Collected data entries

=-=-=

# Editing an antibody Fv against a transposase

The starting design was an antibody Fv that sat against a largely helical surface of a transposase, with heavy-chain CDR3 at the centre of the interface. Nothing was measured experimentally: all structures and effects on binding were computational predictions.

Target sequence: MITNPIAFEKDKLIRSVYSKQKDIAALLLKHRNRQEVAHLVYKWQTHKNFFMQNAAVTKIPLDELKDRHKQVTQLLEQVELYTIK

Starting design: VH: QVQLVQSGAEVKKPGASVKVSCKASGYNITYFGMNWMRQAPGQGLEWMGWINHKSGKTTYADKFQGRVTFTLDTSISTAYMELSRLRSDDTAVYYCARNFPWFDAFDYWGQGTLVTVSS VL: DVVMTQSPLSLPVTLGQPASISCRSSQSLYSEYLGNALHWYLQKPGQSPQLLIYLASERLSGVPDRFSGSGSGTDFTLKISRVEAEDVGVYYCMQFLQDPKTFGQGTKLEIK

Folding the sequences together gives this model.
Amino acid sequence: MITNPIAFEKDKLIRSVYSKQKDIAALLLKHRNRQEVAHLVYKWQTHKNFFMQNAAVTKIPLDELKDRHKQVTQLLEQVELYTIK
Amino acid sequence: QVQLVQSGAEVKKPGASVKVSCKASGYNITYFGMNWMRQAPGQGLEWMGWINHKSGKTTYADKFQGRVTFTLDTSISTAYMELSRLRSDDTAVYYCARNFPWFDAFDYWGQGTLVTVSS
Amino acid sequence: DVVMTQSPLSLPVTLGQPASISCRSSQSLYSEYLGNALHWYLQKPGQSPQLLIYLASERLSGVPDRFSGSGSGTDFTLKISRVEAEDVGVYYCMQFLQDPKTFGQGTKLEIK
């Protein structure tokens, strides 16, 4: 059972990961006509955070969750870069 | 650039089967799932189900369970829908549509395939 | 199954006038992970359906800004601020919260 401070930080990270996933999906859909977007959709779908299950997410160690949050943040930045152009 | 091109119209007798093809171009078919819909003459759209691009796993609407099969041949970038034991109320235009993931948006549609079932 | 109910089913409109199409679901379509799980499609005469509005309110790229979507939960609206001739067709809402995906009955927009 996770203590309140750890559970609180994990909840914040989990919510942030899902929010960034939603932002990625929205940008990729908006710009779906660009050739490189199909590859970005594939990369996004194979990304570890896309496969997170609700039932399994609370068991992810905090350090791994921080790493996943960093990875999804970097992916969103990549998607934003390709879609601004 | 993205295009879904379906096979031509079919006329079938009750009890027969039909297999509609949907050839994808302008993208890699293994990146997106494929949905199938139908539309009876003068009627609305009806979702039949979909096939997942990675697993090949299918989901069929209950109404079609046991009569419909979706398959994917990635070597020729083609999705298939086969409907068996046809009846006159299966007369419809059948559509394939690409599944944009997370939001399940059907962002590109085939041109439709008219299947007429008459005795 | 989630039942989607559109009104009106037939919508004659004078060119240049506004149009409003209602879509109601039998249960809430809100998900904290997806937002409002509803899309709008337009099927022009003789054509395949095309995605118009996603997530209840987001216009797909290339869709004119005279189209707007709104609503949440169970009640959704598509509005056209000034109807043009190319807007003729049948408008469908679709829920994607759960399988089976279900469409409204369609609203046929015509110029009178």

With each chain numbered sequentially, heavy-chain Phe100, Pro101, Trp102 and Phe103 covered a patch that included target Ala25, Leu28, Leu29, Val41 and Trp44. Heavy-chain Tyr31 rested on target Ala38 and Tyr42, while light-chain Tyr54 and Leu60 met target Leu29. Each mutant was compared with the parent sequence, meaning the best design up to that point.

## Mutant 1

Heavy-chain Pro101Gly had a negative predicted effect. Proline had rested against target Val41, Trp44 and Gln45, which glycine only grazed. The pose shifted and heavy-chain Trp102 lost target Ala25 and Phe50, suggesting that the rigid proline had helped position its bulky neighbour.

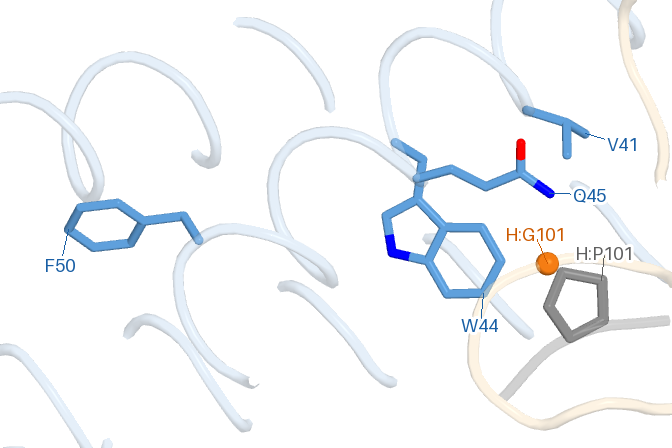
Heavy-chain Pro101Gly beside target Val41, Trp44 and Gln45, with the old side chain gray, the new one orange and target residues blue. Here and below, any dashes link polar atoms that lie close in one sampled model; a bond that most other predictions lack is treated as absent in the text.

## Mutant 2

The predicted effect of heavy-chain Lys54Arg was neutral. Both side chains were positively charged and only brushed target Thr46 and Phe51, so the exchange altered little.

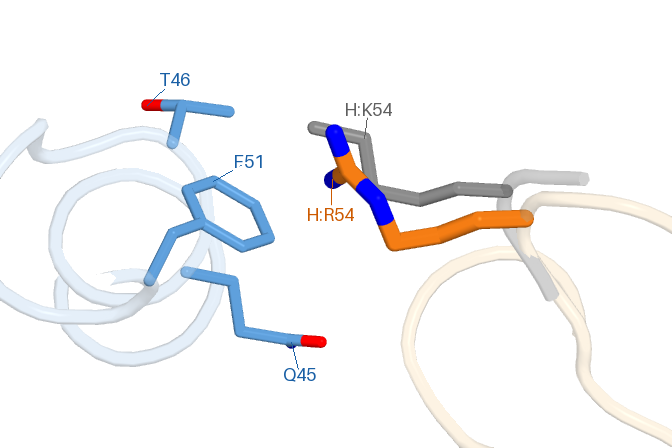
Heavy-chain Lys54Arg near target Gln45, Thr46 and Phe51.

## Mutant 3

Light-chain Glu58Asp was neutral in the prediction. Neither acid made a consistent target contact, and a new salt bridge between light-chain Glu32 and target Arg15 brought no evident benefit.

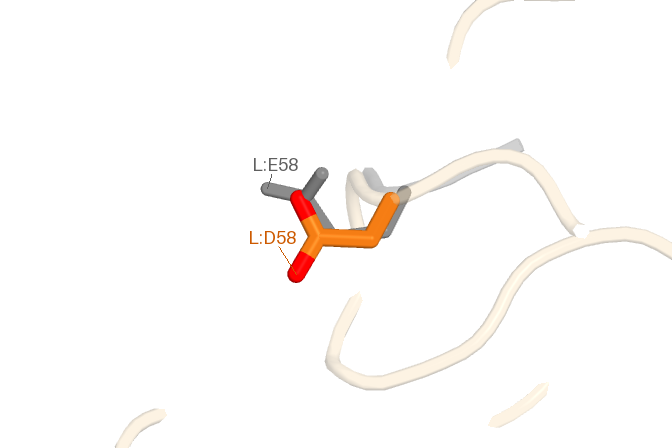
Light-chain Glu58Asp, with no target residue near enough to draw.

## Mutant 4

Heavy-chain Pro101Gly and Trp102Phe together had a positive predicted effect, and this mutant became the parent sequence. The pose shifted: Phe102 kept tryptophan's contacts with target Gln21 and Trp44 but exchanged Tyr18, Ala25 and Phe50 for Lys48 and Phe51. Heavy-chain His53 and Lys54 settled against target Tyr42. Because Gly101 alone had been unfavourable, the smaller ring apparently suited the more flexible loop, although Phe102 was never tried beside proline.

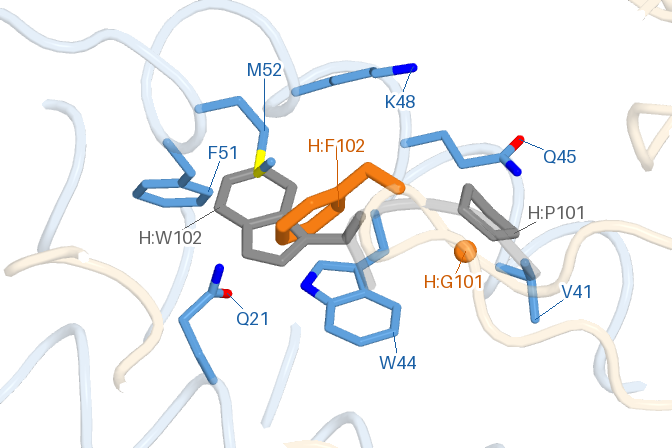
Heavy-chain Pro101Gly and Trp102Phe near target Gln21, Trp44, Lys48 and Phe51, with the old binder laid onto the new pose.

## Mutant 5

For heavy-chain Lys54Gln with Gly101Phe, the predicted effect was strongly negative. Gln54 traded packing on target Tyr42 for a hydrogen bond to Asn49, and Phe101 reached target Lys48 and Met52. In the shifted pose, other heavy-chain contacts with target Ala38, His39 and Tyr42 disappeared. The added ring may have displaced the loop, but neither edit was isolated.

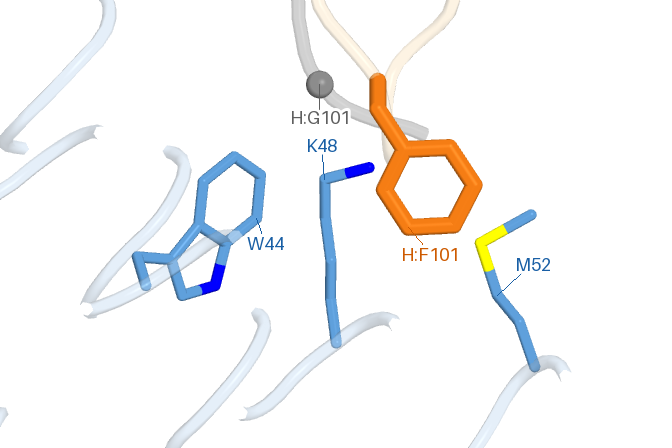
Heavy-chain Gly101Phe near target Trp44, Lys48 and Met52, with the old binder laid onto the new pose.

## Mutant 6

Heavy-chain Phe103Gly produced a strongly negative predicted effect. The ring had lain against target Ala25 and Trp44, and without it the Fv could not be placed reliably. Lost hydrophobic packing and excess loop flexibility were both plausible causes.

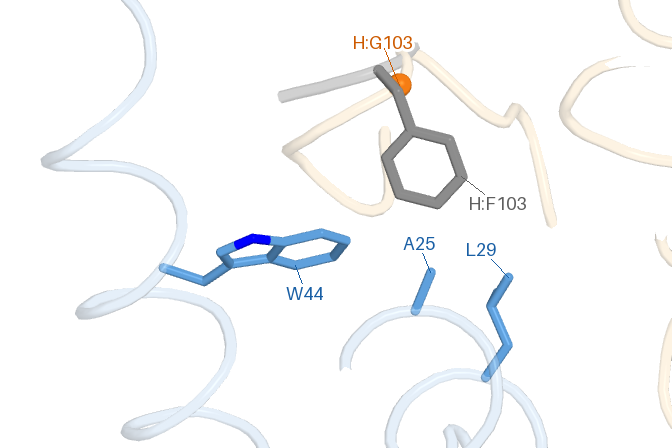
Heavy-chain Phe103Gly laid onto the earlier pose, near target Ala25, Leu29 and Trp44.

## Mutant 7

=-=-=

### [Exercise]
Exactly as they appear above, print all the lines, but not the pictures.

### [Written response]
# Editing an antibody Fv against a transposase

The starting design was an antibody Fv that sat against a largely helical surface of a transposase, with heavy-chain CDR3 at the centre of the interface. Nothing was measured experimentally: all structures and effects on binding were computational predictions.

Target sequence: MITNPIAFEKDKLIRSVYSKQKDIAALLLKHRNRQEVAHLVYKWQTHKNFFMQNAAVTKIPLDELKDRHKQVTQLLEQVELYTIK

Starting design: VH: QVQLVQSGAEVKKPGASVKVSCKASGYNITYFGMNWMRQAPGQGLEWMGWINHKSGKTTYADKFQGRVTFTLDTSISTAYMELSRLRSDDTAVYYCARNFPWFDAFDYWGQGTLVTVSS VL: DVVMTQSPLSLPVTLGQPASISCRSSQSLYSEYLGNALHWYLQKPGQSPQLLIYLASERLSGVPDRFSGSGSGTDFTLKISRVEAEDVGVYYCMQFLQDPKTFGQGTKLEIK

Folding the sequences together gives this model.
Amino acid sequence: MITNPIAFEKDKLIRSVYSKQKDIAALLLKHRNRQEVAHLVYKWQTHKNFFMQNAAVTKIPLDELKDRHKQVTQLLEQVELYTIK
Amino acid sequence: QVQLVQSGAEVKKPGASVKVSCKASGYNITYFGMNWMRQAPGQGLEWMGWINHKSGKTTYADKFQGRVTFTLDTSISTAYMELSRLRSDDTAVYYCARNFPWFDAFDYWGQGTLVTVSS
Amino acid sequence: DVVMTQSPLSLPVTLGQPASISCRSSQSLYSEYLGNALHWYLQKPGQSPQLLIYLASERLSGVPDRFSGSGSGTDFTLKISRVEAEDVGVYYCMQFLQDPKTFGQGTKLEIK
């Protein structure tokens, strides 16, 4: 059972990961006509955070969750870069 | 650039089967799932189900369970829908549509395939 | 199954006038992970359906800004601020919260 401070930080990270996933999906859909977007959709779908299950997410160690949050943040930045152009 | 091109119209007798093809171009078919819909003459759209691009796993609407099969041949970038034991109320235009993931948006549609079932 | 109910089913409109199409679901379509799980499609005469509005309110790229979507939960609206001739067709809402995906009955927009 996770203590309140750890559970609180994990909840914040989990919510942030899902929010960034939603932002990625929205940008990729908006710009779906660009050739490189199909590859970005594939990369996004194979990304570890896309496969997170609700039932399994609370068991992810905090350090791994921080790493996943960093990875999804970097992916969103990549998607934003390709879609601004 | 993205295009879904379906096979031509079919006329079938009750009890027969039909297999509609949907050839994808302008993208890699293994990146997106494929949905199938139908539309009876003068009627609305009806979702039949979909096939997942990675697993090949299918989901069929209950109404079609046991009569419909979706398959994917990635070597020729083609999705298939086969409907068996046809009846006159299966007369419809059948559509394939690409599944944009997370939001399940059907962002590109085939041109439709008219299947007429008459005795 | 989630039942989607559109009104009106037939919508004659004078060119240049506004149009409003209602879509109601039998249960809430809100998900904290997806937002409002509803899309709008337009099927022009003789054509395949095309995605118009996603997530209840987001216009797909290339869709004119005279189209707007709104609503949440169970009640959704598509509005056209000034109807043009190319807007003729049948408008469908679709829920994607759960399988089976279900469409409204369609609203046929015509110029009178």

With each chain numbered sequentially, heavy-chain Phe100, Pro101, Trp102 and Phe103 covered a patch that included target Ala25, Leu28, Leu29, Val41 and Trp44. Heavy-chain Tyr31 rested on target Ala38 and Tyr42, while light-chain Tyr54 and Leu60 met target Leu29. Each mutant was compared with the parent sequence, meaning the best design up to that point.

## Mutant 1

Heavy-chain Pro101Gly had a negative predicted effect. Proline had rested against target Val41, Trp44 and Gln45, which glycine only grazed. The pose shifted and heavy-chain Trp102 lost target Ala25 and Phe50, suggesting that the rigid proline had helped position its bulky neighbour.

Heavy-chain Pro101Gly beside target Val41, Trp44 and Gln45, with the old side chain gray, the new one orange and target residues blue. Here and below, any dashes link polar atoms that lie close in one sampled model; a bond that most other predictions lack is treated as absent in the text.

## Mutant 2

The predicted effect of heavy-chain Lys54Arg was neutral. Both side chains were positively charged and only brushed target Thr46 and Phe51, so the exchange altered little.

Heavy-chain Lys54Arg near target Gln45, Thr46 and Phe51.

## Mutant 3

Light-chain Glu58Asp was neutral in the prediction. Neither acid made a consistent target contact, and a new salt bridge between light-chain Glu32 and target Arg15 brought no evident benefit.

Light-chain Glu58Asp, with no target residue near enough to draw.

## Mutant 4

Heavy-chain Pro101Gly and Trp102Phe together had a positive predicted effect, and this mutant became the parent sequence. The pose shifted: Phe102 kept tryptophan's contacts with target Gln21 and Trp44 but exchanged Tyr18, Ala25 and Phe50 for Lys48 and Phe51. Heavy-chain His53 and Lys54 settled against target Tyr42. Because Gly101 alone had been unfavourable, the smaller ring apparently suited the more flexible loop, although Phe102 was never tried beside proline.

Heavy-chain Pro101Gly and Trp102Phe near target Gln21, Trp44, Lys48 and Phe51, with the old binder laid onto the new pose.

## Mutant 5

For heavy-chain Lys54Gln with Gly101Phe, the predicted effect was strongly negative. Gln54 traded packing on target Tyr42 for a hydrogen bond to Asn49, and Phe101 reached target Lys48 and Met52. In the shifted pose, other heavy-chain contacts with target Ala38, His39 and Tyr42 disappeared. The added ring may have displaced the loop, but neither edit was isolated.

Heavy-chain Gly101Phe near target Trp44, Lys48 and Met52, with the old binder laid onto the new pose.

## Mutant 6

Heavy-chain Phe103Gly produced a strongly negative predicted effect. The ring had lain against target Ala25 and Trp44, and without it the Fv could not be placed reliably. Lost hydrophobic packing and excess loop flexibility were both plausible causes.

Heavy-chain Phe103Gly laid onto the earlier pose, near target Ala25, Leu29 and Trp44.

## Mutant 7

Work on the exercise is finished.